Забыв о том, что хотела расспросить обозного старшину о других подробностях поездки, Анна одарила его еще одной чаркой и отпустила.
«Мишаня вроде говорил, что брат Арины, Григорий, прилежно учится, и отрок неглупый… и брат его двоюродный… ммм… Леонид, тоже у нас, в Академии. Да, Никеша же, как привез их, про каждого рассказывал. У Леонида отец в Турове торгует, а у Григория – постоялый двор держит… держал… Про обоих отцов Никеша слова худого не сказал. Значит, Арина из достойного рода, уже хорошо. Но тут все до мелочей выяснять придется – уж больно серьезное дело-то…»
Мишаня на зов Анны явился распаренный, благостный после бани, отяжелевший от неумеренно выпитого кваса, шлепнулся на скамью и, не дожидаясь материнских слов, поинтересовался:
– Об Арине спрашивать будешь?
И вдруг защемило сердце – вспомнилось, как когда-то приходил после бани Фрол, точно так же шлепался на лавку и благодушно гудел что-то в бороду. Только пахло от него не квасом, а чаще пивом. Хоть и не простой у мужа был нрав, и всякое бывало – и плохое, и хорошее, но десять с лишним лет прожили, своим он стал, родным…
– О ней, сынок. Ты же все видел, все у тебя на глазах происходило. Что скажешь-то?

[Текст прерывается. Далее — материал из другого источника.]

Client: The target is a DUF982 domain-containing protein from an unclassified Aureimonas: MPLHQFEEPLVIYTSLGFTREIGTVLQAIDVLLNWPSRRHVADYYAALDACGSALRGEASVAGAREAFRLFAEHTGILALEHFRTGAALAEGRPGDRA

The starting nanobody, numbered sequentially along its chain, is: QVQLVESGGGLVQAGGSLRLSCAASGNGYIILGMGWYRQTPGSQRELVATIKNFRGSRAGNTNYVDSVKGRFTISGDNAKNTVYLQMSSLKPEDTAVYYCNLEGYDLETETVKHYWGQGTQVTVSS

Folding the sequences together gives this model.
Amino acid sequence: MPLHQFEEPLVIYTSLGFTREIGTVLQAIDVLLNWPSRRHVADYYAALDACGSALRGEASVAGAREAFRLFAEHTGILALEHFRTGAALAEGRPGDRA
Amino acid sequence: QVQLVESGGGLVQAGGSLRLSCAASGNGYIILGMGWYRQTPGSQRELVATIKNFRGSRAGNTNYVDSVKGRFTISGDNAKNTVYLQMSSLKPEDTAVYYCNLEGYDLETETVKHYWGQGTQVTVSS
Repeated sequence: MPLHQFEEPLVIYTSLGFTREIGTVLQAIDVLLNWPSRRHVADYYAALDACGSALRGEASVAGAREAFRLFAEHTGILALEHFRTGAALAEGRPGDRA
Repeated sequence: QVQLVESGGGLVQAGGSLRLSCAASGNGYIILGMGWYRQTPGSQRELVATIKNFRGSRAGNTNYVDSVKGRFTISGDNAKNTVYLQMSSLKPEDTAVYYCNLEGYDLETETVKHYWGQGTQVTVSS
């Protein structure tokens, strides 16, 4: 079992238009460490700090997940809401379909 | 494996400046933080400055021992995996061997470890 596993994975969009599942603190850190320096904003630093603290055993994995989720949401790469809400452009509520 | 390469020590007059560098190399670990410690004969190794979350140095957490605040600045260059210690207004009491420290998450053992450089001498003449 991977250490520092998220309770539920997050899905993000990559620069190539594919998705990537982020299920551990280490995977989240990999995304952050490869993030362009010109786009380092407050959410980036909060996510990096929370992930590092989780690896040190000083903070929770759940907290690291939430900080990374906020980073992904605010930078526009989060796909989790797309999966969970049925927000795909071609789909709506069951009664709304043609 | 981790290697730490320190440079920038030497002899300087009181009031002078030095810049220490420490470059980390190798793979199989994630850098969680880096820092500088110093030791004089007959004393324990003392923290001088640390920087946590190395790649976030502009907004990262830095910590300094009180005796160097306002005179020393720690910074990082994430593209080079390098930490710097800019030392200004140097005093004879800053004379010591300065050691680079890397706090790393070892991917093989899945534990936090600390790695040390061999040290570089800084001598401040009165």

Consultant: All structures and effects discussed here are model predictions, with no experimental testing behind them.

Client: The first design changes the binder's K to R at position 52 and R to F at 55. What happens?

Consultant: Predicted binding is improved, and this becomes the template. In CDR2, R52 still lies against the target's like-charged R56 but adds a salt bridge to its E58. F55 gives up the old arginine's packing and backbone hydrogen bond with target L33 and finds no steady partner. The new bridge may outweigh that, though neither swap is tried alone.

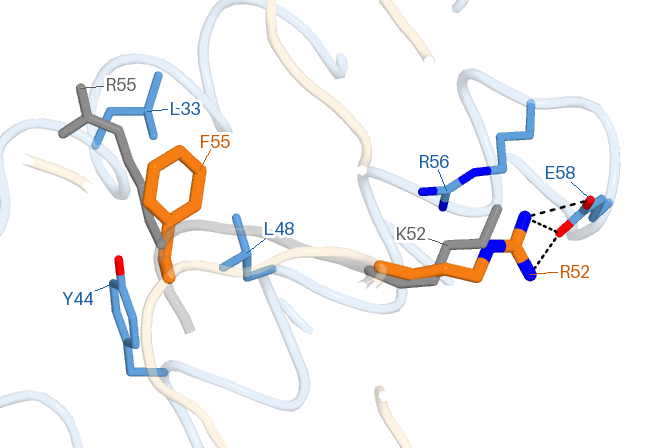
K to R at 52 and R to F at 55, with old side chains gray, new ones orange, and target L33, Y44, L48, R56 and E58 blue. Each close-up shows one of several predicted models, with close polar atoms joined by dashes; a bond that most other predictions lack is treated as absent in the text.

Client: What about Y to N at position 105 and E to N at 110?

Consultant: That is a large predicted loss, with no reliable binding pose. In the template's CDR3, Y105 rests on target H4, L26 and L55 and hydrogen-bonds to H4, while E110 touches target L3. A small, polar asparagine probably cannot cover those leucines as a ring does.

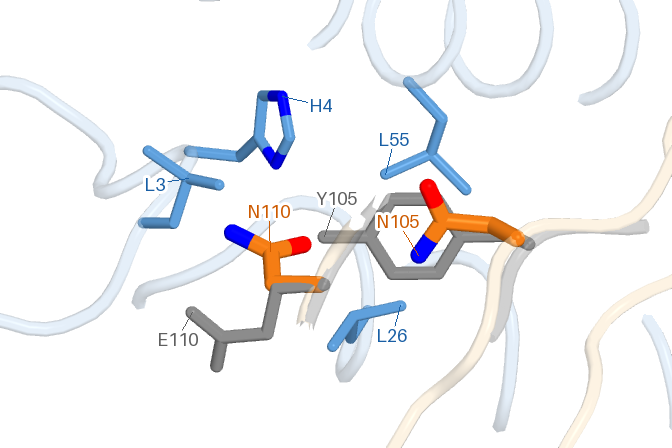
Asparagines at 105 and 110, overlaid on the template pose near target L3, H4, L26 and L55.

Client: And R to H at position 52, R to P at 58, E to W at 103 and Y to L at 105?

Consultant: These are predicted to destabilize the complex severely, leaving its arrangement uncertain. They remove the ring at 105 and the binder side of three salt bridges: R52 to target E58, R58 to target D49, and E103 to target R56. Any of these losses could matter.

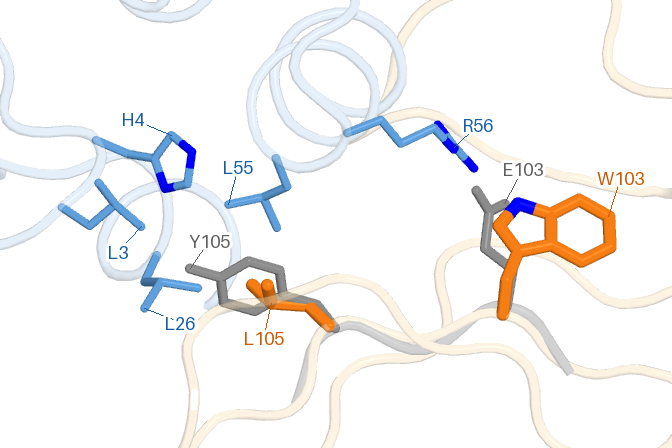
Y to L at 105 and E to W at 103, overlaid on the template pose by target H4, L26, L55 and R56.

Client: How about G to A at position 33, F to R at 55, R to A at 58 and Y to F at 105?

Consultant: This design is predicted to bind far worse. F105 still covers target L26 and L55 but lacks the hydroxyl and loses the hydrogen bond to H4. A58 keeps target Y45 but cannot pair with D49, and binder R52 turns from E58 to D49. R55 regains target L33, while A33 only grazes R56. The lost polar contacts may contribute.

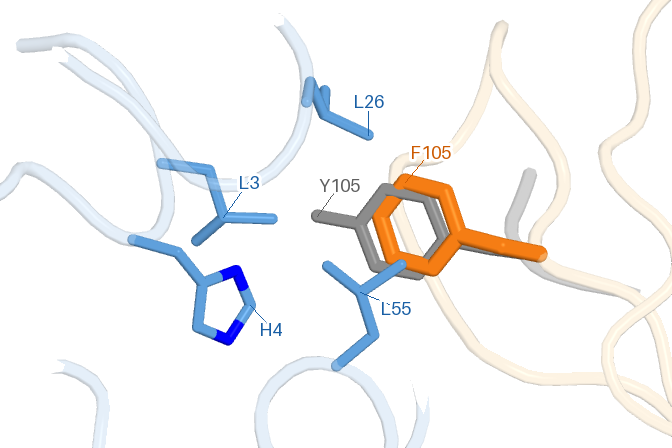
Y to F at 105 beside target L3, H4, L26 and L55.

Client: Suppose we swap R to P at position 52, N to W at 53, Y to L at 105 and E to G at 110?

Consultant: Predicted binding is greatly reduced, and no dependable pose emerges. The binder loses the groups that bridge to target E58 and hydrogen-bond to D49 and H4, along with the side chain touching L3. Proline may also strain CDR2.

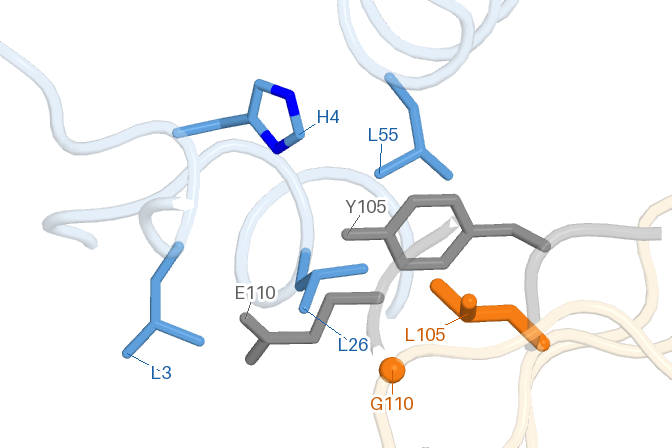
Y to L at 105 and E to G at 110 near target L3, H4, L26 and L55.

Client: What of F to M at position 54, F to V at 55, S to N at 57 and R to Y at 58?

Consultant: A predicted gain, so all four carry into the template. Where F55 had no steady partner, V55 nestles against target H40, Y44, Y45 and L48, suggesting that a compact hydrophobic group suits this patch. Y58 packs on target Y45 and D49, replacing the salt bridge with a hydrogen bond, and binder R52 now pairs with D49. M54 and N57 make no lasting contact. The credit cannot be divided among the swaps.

– Ну, смотря что ты хочешь узнать, – Анне показалось, что Мишаня вот-вот хитро подмигнет. – Каков вопрос, таков ответ, матушка.
– Все тебе шуточки! – Анна с трудом сдержалась, чтобы не улыбнуться в ответ: уж очень довольный вид был у сына. – А мне знать надо, кого вы не просто в крепость привезли, но и в род наш ввести собираетесь. У нас новая родня появилась, а я ни сном ни духом?

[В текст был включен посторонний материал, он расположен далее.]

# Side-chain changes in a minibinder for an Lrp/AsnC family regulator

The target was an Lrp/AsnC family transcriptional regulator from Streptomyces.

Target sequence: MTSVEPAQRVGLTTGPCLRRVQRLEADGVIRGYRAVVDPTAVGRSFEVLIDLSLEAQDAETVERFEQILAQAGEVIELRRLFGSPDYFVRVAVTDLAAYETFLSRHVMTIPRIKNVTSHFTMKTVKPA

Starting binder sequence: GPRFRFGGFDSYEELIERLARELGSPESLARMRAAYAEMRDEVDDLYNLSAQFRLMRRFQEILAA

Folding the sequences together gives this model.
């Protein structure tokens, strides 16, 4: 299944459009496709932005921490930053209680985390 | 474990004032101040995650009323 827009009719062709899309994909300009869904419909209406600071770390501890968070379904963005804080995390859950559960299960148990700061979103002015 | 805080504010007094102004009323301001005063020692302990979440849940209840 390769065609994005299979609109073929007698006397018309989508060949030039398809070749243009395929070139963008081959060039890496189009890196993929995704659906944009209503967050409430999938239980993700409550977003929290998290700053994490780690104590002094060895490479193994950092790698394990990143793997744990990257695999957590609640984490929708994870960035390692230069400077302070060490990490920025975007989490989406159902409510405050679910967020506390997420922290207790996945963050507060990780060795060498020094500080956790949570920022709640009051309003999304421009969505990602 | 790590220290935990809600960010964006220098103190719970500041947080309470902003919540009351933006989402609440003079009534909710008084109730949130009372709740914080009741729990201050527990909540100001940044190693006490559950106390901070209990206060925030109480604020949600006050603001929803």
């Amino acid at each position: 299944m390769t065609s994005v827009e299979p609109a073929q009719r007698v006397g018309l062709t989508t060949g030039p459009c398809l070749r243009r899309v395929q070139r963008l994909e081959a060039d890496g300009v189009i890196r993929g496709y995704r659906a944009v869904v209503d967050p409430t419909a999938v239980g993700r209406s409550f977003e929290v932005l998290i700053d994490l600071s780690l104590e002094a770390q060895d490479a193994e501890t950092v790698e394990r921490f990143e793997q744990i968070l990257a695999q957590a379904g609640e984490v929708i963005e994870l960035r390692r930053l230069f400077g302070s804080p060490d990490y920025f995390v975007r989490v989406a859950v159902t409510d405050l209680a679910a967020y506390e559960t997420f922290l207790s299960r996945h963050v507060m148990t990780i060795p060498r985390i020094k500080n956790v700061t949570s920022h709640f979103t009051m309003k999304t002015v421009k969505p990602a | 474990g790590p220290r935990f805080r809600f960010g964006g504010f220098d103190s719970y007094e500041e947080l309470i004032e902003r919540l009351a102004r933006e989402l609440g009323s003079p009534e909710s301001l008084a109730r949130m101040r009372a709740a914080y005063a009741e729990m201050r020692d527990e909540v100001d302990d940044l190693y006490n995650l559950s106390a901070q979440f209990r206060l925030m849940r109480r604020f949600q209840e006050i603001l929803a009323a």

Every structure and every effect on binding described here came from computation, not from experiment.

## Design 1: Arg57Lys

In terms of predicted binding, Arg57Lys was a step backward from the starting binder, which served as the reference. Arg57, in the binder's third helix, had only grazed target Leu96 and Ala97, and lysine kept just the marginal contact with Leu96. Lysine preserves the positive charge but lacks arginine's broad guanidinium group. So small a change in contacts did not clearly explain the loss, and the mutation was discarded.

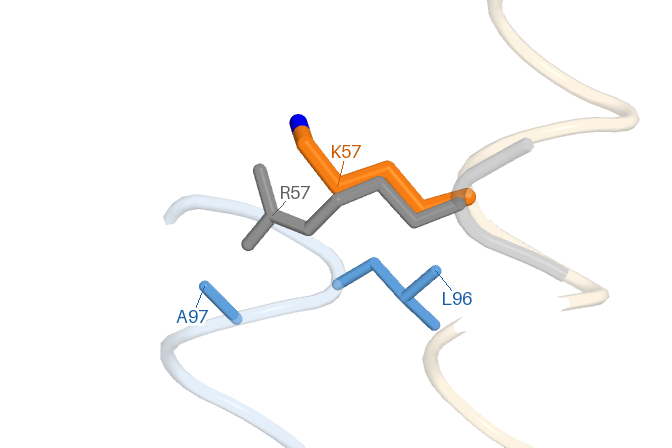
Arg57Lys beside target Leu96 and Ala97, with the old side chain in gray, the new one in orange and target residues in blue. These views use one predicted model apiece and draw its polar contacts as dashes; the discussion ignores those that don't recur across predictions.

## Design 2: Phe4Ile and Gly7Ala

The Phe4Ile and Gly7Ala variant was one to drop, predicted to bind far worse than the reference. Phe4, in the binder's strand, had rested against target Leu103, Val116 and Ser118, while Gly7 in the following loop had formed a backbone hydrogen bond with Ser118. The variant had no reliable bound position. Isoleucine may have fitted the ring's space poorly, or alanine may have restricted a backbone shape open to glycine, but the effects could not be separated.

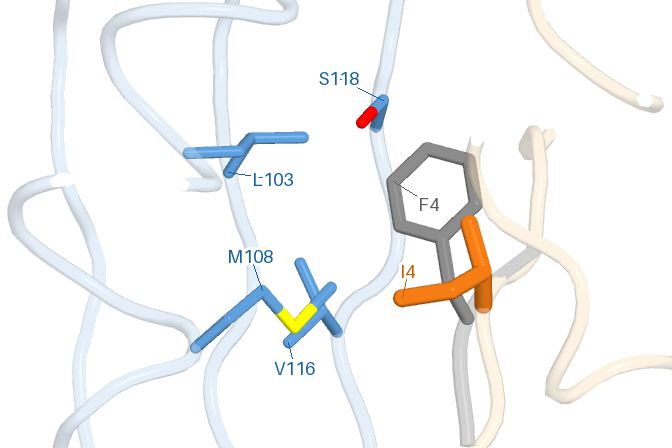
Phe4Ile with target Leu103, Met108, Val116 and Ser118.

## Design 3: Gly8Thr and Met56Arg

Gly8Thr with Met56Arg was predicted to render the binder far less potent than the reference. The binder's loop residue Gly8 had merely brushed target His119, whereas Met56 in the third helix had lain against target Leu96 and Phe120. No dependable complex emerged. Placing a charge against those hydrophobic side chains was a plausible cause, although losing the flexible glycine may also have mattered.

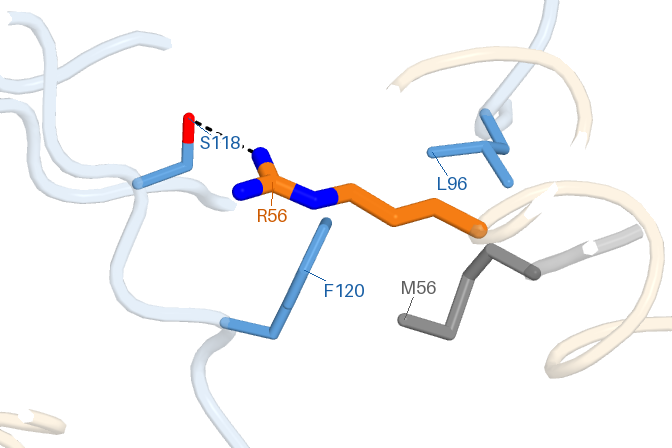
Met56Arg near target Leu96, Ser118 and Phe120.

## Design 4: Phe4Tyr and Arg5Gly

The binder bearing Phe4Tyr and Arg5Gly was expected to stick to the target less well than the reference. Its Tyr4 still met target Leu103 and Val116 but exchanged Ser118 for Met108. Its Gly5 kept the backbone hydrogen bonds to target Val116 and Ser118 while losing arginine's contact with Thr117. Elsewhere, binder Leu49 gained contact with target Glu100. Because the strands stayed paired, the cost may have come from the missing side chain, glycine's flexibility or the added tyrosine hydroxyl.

– Да-а, не понравилась она тебе, матушка… Чем не угодила-то?
– Пока ничем, но непонятно в ней многое.
– А непонятное опасно. Так?
Анна ненадолго задумалась, мимоходом отметив, что опять Мишаня сумел повернуть так, будто разговаривать ей приходится со зрелым мужем: хорошенько подумаешь, прежде чем отвечать.

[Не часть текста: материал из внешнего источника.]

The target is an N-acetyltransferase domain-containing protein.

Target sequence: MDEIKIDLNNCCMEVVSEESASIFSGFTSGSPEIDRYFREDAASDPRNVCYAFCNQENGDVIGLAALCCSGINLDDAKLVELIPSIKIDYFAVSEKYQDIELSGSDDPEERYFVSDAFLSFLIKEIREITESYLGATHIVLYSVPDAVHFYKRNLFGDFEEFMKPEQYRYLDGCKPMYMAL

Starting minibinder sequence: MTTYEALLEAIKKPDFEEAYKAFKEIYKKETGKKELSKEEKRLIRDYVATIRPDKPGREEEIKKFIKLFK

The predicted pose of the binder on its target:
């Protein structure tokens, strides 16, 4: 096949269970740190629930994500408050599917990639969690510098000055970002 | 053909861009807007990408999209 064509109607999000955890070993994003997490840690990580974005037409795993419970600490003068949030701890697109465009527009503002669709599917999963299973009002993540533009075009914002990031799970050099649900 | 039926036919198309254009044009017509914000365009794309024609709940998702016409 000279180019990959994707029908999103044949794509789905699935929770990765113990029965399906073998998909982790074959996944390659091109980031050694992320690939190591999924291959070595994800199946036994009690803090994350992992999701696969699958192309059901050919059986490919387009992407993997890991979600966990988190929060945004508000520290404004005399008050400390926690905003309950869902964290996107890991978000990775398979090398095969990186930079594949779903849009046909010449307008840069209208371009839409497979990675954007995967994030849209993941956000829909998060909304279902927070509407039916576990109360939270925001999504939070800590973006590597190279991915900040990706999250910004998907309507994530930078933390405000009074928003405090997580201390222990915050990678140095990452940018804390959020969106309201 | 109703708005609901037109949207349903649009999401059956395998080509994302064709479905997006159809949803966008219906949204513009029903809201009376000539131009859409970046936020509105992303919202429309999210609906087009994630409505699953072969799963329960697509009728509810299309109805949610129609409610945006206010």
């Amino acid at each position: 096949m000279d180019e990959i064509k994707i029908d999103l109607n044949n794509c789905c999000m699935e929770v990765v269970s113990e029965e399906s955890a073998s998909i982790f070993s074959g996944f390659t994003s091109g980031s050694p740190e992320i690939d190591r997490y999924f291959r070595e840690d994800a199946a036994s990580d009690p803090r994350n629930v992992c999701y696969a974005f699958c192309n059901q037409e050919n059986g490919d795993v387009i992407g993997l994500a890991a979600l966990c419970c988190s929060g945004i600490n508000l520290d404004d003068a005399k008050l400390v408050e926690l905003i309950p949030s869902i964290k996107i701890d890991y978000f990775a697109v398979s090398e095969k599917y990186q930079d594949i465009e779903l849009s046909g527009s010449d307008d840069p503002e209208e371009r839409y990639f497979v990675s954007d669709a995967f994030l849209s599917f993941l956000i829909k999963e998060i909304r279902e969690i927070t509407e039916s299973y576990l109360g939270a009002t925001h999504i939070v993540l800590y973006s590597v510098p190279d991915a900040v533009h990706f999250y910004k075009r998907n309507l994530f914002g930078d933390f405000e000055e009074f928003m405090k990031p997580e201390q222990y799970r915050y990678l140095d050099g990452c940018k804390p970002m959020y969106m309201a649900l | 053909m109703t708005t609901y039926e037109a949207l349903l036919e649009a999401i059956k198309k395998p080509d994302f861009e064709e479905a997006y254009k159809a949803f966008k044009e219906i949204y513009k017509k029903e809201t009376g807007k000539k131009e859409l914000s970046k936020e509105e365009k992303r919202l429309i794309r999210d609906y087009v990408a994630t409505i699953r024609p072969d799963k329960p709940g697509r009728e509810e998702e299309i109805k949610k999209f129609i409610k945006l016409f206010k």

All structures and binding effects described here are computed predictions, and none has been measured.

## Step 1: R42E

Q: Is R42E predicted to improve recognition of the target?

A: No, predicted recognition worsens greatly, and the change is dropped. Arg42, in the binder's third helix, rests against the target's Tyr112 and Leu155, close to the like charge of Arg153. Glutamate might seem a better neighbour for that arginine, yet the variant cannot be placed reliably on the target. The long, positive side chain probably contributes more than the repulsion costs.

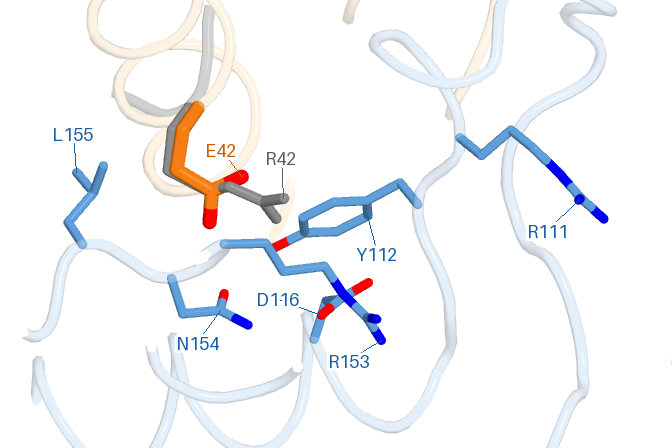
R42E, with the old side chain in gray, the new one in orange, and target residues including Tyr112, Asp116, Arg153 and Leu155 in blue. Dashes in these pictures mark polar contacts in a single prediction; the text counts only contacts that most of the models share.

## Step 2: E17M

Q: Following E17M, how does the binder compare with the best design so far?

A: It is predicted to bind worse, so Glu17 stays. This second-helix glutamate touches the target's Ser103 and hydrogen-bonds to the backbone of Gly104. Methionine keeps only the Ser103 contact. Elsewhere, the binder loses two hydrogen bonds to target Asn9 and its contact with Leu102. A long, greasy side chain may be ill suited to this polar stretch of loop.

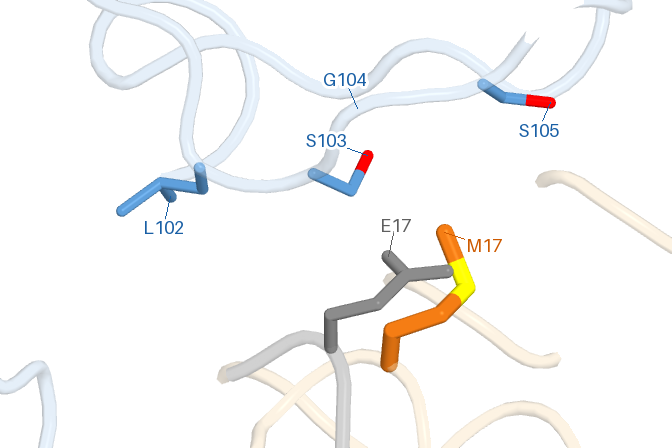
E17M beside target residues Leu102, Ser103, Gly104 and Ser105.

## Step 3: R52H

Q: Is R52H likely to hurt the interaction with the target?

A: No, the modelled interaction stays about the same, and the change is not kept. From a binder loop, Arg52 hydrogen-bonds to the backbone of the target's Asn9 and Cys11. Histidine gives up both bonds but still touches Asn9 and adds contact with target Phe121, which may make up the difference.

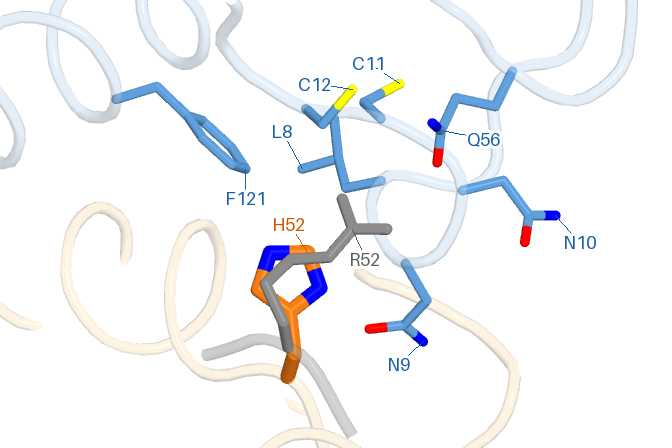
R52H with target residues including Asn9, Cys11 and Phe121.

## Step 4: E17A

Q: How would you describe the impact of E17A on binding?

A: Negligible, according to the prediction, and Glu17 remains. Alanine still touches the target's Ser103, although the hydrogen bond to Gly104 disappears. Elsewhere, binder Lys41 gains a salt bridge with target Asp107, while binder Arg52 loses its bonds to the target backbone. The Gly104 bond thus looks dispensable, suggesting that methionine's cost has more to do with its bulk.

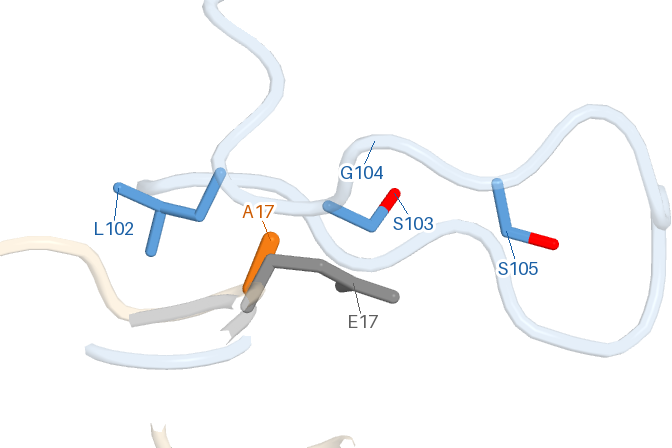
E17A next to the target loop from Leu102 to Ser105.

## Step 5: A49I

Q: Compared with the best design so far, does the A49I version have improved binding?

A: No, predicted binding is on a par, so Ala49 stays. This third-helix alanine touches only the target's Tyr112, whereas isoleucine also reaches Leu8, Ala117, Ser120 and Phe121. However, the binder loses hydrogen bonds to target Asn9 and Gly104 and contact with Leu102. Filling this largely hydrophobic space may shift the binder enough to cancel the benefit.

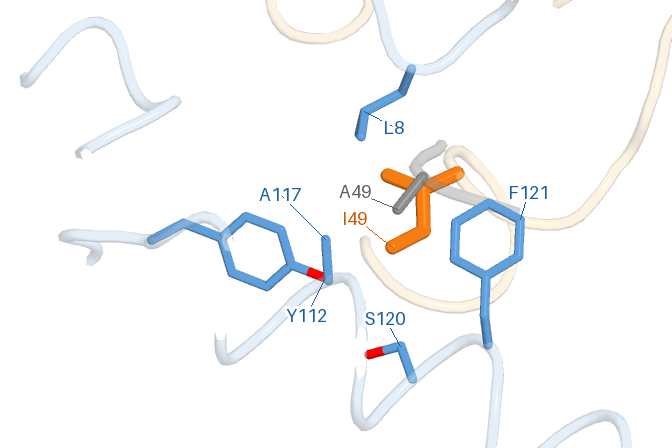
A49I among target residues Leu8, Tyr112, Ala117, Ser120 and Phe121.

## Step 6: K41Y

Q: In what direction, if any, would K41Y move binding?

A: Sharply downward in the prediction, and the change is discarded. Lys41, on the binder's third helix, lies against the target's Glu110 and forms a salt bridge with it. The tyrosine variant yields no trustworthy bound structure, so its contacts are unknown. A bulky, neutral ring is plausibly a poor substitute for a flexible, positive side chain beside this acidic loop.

– Пожалуй, что и так, сынок. Против чего-то знакомого средство найти нетрудно, а вот против непонятного…
– Значит, все-таки «против»? Не понра-авилась она тебе, не понравилась.
«Ах ты, паршивец! Разговор о серьезном идет, а он мать дразнить вздумал! Разыгралось дитятко».
– Сынок, не до шуток мне! – голос Анны построжел. – Говорю же: мне ее понять надобно, а я не-пой-му!
– А что именно непонятно-то?
– Столько в ней всего намешано – сразу и не разберешь, что за человек. А мне знать надо!
– А более всего знать хочется, чем ОНА Андрея взяла, да что ОН в ней нашел. Так?
– Дурень ты, Мишаня. Кровь молодая играет, и все мысли только об одном. Коли нашел Андрей себе бабу по сердцу – так и слава богу, давно пора, но что она роду нашему несет – вот в чем моя главная забота.